Wozu kannst du heute leichter Nein sagen als vor fünf Jahren?
Somalia war eine schwierige Zeit für mich, da ich meine Zeit aufteilen musste auf die Organisation unseres Hilfseinsatzes und die Information/Kommunikation mit unseren 95.000 Spendern. Ich musste gut mit meinen Kräften haushalten, und dabei veränderte sich meine Einstellung zu meinem Handy. Statt jede Nachricht, jede E-Mail als das Allerwichtigste im Leben anzusehen, betrachtete ich sie unter dem Aspekt der Kraft. Bringt mir diese E-Mail Kraft oder kostet sie mich welche? Mir wurde klar: Meist galt, dass ich Kraft verlor. Denkt daran: Die meisten Menschen schlafen und vergessen ihre inneren Kräfte. Deshalb glauben sie, sie müssen anderen Kraft abzapfen, um sich zu versorgen. Zu solchen Anliegen kann ich inzwischen sehr gut Nein sagen.
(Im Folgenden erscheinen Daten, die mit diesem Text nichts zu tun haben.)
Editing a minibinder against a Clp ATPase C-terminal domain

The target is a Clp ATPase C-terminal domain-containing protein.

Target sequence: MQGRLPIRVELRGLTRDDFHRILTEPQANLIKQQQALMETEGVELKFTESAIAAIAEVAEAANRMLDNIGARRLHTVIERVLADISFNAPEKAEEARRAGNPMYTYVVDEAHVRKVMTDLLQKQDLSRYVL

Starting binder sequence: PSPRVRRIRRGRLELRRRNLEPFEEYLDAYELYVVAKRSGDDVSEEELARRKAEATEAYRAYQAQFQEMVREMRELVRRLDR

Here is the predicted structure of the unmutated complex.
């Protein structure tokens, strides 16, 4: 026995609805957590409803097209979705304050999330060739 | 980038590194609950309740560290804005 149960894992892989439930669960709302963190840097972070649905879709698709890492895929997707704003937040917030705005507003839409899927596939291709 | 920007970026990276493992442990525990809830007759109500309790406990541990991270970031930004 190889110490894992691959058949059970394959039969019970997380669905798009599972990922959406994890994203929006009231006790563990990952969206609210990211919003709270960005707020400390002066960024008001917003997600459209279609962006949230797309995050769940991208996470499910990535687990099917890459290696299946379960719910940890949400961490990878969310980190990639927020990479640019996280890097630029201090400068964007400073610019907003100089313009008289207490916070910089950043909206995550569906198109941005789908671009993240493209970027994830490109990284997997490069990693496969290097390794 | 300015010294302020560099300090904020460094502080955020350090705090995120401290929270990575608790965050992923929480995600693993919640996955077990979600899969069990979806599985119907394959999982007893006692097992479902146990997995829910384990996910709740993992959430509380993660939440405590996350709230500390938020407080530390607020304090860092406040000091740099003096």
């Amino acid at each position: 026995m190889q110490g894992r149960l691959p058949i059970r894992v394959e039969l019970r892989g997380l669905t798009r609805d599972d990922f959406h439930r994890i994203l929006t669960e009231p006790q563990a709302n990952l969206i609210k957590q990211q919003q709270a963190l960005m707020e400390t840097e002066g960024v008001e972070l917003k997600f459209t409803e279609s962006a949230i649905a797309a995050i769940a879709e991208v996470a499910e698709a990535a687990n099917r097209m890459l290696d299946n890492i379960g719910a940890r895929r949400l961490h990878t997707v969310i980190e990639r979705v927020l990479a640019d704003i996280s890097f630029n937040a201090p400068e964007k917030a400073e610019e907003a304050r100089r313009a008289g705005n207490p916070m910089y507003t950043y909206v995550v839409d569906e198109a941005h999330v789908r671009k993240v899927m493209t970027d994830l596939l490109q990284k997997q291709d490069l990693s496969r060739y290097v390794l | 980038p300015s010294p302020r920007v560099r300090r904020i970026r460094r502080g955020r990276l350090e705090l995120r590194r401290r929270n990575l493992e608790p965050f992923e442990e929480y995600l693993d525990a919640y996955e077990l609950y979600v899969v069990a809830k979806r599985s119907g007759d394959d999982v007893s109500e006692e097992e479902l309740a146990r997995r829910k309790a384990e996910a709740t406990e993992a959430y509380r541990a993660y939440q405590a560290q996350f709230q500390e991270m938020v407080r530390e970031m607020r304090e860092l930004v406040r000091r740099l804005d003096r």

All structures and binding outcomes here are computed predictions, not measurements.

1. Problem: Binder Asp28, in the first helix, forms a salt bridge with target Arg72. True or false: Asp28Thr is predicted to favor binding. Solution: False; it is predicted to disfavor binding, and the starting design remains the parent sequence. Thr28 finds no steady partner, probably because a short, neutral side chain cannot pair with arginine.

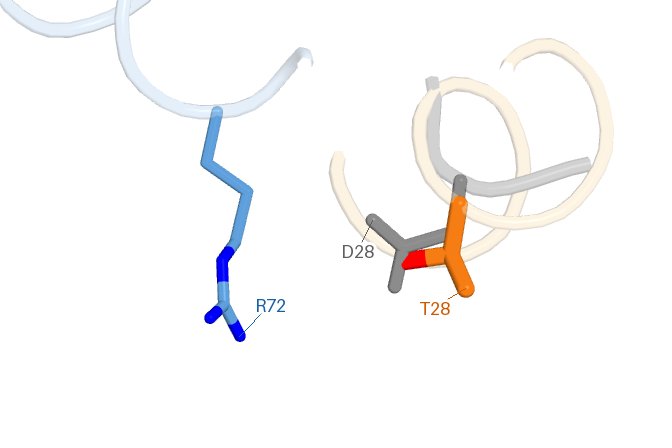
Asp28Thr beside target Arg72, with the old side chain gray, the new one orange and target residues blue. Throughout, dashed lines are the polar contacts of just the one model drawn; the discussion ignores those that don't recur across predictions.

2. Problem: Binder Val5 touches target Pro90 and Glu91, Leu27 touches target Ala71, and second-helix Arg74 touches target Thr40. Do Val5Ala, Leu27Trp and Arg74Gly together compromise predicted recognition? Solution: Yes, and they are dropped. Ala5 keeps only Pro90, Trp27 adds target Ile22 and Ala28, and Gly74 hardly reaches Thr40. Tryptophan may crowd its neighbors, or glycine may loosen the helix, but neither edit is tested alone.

Was tust du, wenn dir alles zu viel wird, du nicht mehr fokussiert bist oder deine Konzentration nachlässt?
Ich versuche, mich zu erden – und wer sich erden will, braucht Kontakt zur Realität. Das geht beim Schwimmen – Wasser ist real. Es geht aber auch beim Meditieren – das eigene Herz ist real. Oder durch Kontakt mit Tieren – Tiere sind real. Oder, indem man ganz allein ein leckeres Essen in der Sonne genießt. Ich esse gern allein. Durch langsames, bewusstes Essen habe ich einen viel feineren Geschmackssinn entwickelt als früher. Wenn ich esse, reagiere ich auf den Geschmack von Lebensmitteln äußerst emotional. Diese kleinen Realitätsmomente bringen mich wieder auf den Boden.